Compliance obligations of investment dealers and their individual financial advisors (i.e. registered salespeople) have ramped up over the past decade. Over that time, I’ve heard many stories of financial advisors giving up their investment licenses to focus on the sale of insurance products. Firms and individuals licensed to sell insurance are regulated by provincial insurance regulators (e.g., Financial Services Commission of Ontario or FSCO) but are out of reach of provincial securities regulators.
With July 2016 just over a year away, I’m hearing from multiple sources that an increasing number of advisors are treading down this path to escape the enhanced reporting of performance and costs. As this rule kicks in for all advisors regulated by securities regulators, insurance-only advisors will be Teflon as far as CRM2 is concerned.
In a similar effort to minimize the impact of CRM2’s cost reporting component, many advisors are initiating dubiously-clever transactions. CRM2’s cost report will show a list of amounts charged directly to clients and commissions received on behalf of the client’s investments. But this only starts after mid-July 2016 – which means that the first report won’t be issued to clients until 2017.
In the meantime, I’m told by a variety of sources that many advisors are pushing through what’s been described to me as “a boatload” of mutual fund sales under a deferred sales charge (DSC) option. When an advisor sells a mutual fund on a front-end load (FEL) basis, she generally receives no up-front commission payment and an ongoing trailing commission of 0.5% to 1% per year based on the value of the investment. (Commissions are paid to the dealer, of which 25% to 100% is paid to the individual advisor).
Clients investing in a DSC fund trigger a bigger up-front commission – i.e. usually 4% to 5% of the value of the investment – plus a trailing commission of 0.25% to 0.50% per year. So advisors who are able to sell a pile of DSC funds will be paid significant up-front commissions prior to 2016 – which won’t show up on any cost and commission report because it’s not currently required.
And by the time that cost reporting is a requirement, the clients of advisors that rushed through its DSC sales will only see a trailing commission amount that is half the size of the more ethical advisors that use FEL funds, were paid nothing up front but are paid higher trailing commissions. The DSC commission will be excluded from the commission report if it was paid more than a year prior to the first report in 2017.
Compliance officers of dealer firms should watch for evidence of these troubling trends.
Investors should similarly watch out for advisors changing firms or recommending moving portfolios to segregated funds or other DSC mutual funds that may trigger a new set of commissions. (New DSC purchases will also have you pay a fee to exit the funds within the next 6-7 years.)

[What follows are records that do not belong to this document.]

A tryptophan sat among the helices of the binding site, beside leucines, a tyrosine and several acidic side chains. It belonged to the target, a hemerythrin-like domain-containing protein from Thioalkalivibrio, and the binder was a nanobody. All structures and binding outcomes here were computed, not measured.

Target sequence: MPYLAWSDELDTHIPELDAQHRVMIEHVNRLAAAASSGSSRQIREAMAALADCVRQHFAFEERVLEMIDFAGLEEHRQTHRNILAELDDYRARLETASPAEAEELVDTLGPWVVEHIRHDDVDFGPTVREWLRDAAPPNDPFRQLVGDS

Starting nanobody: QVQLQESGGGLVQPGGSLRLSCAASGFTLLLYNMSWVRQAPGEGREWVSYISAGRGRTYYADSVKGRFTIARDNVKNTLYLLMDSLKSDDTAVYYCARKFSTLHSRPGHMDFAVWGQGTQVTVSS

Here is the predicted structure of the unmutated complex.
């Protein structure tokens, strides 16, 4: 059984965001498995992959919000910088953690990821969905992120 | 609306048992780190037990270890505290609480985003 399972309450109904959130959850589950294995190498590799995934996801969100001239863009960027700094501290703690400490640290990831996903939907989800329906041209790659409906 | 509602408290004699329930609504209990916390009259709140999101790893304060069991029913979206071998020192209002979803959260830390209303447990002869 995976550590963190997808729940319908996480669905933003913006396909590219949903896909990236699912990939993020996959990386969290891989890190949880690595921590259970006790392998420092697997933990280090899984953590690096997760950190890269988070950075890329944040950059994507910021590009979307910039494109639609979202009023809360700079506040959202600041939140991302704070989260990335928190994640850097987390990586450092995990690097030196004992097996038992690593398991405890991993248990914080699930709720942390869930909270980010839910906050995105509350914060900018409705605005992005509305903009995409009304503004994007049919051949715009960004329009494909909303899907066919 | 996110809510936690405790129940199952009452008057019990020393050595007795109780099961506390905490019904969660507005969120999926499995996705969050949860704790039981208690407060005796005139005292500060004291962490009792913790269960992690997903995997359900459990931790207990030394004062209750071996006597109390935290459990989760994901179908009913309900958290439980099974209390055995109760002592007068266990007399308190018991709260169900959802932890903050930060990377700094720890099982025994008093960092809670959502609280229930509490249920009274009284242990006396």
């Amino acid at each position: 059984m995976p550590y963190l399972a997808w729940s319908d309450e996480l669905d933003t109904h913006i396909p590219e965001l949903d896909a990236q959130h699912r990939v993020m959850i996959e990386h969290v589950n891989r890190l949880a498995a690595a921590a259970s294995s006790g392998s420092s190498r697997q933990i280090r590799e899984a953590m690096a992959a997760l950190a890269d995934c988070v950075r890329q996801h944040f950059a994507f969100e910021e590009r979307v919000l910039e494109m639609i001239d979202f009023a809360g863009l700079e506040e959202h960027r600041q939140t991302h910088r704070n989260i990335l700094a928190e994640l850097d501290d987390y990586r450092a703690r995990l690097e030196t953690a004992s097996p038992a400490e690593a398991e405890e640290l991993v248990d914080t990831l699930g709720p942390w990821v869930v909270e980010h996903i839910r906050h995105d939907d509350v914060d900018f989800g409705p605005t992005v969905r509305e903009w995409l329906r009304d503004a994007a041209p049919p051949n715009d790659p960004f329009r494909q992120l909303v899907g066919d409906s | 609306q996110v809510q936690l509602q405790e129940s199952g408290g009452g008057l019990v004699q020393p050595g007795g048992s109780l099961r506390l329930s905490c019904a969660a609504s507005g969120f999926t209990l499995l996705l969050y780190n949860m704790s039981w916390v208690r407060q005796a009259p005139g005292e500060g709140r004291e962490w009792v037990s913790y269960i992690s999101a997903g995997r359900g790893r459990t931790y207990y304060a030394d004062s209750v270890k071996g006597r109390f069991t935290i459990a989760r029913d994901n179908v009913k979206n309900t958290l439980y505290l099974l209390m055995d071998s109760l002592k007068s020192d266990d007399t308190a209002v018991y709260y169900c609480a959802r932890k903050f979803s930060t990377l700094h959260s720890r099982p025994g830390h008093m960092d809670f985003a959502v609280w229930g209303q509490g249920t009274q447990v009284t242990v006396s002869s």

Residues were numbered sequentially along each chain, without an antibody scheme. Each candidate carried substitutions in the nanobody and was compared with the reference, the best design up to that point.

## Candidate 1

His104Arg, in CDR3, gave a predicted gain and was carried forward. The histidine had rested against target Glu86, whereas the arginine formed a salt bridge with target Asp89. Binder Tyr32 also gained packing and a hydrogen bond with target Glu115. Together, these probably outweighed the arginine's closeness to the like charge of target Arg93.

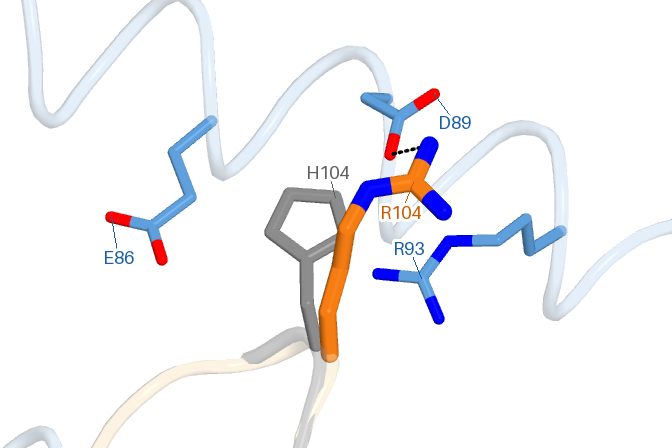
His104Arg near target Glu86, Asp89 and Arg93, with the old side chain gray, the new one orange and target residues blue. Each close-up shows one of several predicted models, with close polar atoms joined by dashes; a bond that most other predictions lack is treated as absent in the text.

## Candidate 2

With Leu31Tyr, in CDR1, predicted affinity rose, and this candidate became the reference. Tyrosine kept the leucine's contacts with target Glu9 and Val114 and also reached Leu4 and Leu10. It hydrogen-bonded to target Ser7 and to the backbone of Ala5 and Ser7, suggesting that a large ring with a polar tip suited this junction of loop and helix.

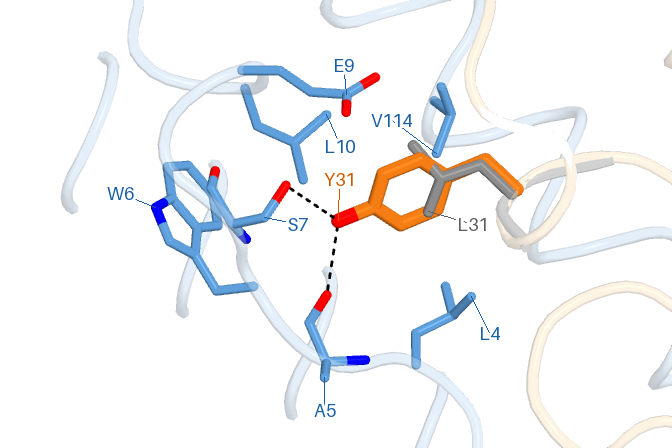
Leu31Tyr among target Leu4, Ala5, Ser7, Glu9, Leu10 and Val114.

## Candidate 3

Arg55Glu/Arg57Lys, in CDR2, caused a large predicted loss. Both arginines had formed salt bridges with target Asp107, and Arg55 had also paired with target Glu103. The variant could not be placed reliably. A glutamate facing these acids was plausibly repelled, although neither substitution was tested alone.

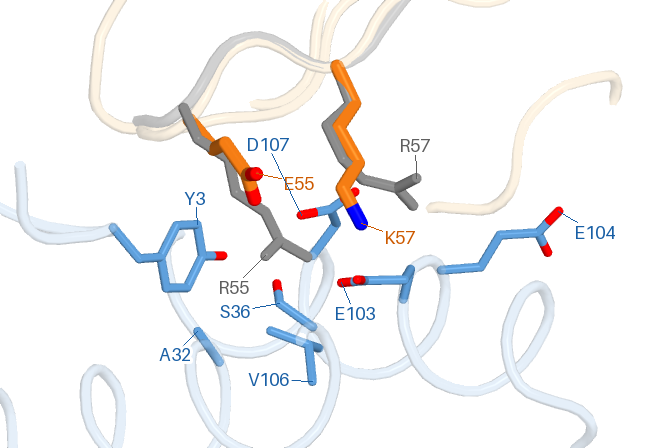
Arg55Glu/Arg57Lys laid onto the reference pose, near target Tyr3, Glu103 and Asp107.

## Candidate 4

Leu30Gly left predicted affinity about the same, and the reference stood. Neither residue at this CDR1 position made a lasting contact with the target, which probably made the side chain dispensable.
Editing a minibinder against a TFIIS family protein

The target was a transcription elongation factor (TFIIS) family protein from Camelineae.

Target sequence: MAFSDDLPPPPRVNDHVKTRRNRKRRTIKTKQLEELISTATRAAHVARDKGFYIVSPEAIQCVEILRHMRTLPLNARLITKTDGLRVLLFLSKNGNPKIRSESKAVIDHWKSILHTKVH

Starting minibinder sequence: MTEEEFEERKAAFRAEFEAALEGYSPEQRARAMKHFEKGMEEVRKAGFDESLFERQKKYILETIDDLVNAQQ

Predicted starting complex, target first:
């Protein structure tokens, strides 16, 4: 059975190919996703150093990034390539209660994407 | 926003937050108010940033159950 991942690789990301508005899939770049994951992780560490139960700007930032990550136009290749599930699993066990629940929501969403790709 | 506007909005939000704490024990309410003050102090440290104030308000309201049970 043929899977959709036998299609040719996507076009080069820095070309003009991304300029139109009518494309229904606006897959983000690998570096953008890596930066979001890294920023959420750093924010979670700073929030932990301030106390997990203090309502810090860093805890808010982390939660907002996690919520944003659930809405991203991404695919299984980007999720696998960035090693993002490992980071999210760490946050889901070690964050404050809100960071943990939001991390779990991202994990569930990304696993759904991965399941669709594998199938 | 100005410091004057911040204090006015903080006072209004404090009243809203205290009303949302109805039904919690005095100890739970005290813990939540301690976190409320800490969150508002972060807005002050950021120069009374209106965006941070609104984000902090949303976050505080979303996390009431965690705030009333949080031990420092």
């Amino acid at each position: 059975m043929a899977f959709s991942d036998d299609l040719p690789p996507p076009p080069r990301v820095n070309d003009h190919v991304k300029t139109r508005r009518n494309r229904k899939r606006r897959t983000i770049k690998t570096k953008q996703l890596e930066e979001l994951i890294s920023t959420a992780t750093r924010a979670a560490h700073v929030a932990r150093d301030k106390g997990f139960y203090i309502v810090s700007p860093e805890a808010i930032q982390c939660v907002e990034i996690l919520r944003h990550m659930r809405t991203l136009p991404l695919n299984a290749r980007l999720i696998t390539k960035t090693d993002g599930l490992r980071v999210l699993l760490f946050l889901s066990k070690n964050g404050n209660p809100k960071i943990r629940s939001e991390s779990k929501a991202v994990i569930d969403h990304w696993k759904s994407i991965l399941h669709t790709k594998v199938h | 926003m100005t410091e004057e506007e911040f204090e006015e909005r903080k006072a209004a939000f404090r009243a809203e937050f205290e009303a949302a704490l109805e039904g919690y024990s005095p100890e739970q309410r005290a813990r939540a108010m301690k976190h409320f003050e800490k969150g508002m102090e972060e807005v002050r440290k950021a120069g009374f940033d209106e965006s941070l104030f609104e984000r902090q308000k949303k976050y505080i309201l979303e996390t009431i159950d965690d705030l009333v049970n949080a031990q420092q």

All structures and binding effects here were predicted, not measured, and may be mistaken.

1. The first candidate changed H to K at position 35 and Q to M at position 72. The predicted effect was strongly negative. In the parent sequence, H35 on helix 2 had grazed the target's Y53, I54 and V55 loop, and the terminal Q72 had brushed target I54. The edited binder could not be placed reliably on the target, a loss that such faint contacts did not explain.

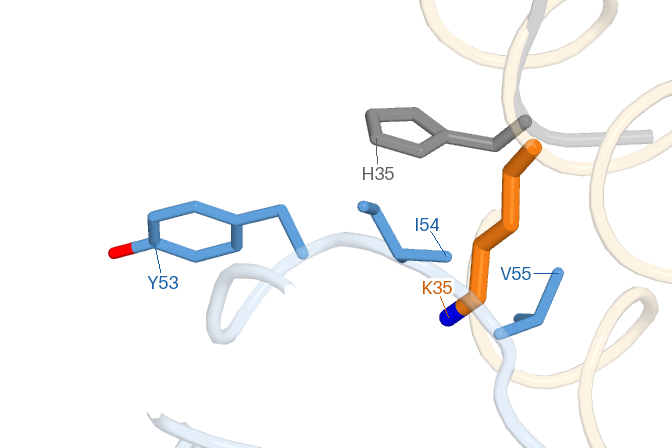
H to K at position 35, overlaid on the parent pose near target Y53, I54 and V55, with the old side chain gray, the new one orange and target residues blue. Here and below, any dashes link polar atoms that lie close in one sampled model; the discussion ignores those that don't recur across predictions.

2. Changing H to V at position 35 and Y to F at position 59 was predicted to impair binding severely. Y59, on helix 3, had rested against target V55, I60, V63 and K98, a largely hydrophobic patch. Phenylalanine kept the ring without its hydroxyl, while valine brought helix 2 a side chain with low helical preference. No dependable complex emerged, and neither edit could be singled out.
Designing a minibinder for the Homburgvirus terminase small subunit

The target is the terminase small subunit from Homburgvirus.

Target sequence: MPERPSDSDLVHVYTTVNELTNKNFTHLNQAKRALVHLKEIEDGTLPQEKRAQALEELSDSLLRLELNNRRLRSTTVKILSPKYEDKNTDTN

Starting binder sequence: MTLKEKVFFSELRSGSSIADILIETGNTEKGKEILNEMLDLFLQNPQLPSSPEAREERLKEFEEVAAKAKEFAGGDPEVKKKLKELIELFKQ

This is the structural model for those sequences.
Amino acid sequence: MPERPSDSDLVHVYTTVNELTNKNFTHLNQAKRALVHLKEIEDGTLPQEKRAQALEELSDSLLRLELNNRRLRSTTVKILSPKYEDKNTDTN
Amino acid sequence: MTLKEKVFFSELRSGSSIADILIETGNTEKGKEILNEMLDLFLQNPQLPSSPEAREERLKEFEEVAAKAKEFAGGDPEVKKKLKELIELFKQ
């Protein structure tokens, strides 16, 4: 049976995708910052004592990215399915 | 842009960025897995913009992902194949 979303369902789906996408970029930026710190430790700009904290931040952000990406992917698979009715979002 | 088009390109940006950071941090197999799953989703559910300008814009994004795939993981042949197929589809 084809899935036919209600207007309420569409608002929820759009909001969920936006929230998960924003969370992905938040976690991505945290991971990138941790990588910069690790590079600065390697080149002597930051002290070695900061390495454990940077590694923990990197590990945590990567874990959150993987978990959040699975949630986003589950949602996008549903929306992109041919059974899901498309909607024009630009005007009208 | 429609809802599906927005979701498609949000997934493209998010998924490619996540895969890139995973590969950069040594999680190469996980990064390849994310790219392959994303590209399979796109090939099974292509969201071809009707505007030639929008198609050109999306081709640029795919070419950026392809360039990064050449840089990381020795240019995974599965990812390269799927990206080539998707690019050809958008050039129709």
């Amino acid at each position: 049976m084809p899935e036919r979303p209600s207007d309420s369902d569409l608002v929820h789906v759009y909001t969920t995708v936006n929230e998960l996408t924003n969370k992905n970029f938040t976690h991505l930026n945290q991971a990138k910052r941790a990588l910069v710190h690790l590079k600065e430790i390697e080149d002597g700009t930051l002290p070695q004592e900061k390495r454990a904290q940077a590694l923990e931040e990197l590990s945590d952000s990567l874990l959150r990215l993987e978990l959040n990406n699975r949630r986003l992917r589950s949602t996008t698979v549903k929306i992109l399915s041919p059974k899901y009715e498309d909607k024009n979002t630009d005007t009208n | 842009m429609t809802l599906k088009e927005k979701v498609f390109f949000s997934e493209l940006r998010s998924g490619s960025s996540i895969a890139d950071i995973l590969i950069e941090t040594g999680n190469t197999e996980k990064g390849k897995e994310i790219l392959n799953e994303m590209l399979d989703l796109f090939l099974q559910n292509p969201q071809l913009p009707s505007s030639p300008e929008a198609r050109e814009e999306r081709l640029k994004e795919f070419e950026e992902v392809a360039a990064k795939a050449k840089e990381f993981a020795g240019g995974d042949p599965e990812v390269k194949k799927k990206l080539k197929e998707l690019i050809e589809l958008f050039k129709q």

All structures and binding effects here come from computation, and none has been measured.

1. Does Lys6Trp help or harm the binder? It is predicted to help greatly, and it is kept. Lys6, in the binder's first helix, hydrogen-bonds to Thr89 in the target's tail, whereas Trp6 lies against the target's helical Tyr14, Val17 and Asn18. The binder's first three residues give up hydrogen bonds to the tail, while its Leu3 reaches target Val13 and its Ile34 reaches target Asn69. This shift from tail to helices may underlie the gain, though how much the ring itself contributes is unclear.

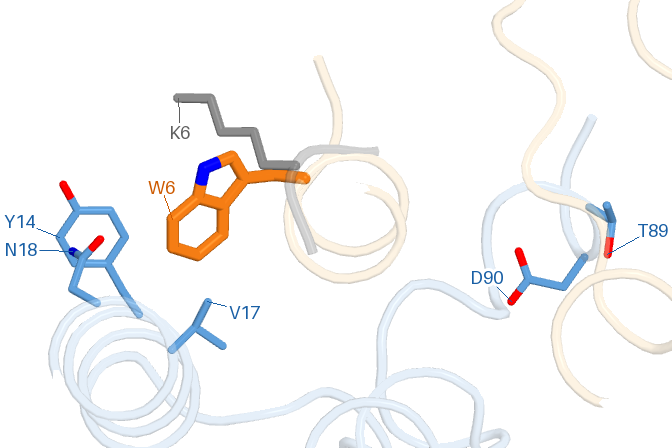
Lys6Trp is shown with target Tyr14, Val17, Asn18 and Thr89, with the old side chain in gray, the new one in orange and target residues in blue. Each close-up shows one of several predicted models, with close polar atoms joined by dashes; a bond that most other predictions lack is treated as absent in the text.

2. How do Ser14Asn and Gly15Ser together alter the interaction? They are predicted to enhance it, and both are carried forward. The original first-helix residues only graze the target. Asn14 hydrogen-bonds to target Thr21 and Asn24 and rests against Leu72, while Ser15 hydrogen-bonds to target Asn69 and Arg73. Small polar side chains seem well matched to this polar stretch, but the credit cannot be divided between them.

Both trends are worrying and exemplify the type of ethically-challenged advisor that gives the entire industry a bad name.
The antidote, of course, is to deal with a firm that is already held to a fiduciary standard. It has long been the norm for investment counselling firms – which are usually registered as Portfolio Managers – to be more transparent.
They tend to deal with higher net worth clients, who are more sophisticated and demand greater transparency. In response, most investment counselling firms have been providing this in the absence of a legal requirement. But then being held to a fiduciary standard creates a different mindset with respect to transparency.
So it’s no wonder that securities regulators continue to study whether to impose this standard on all advisors under their jurisdiction. Let’s just hope that securities regulators are able to persuade their insurance counterparts to hold insurance-only licensed advisors to higher standards.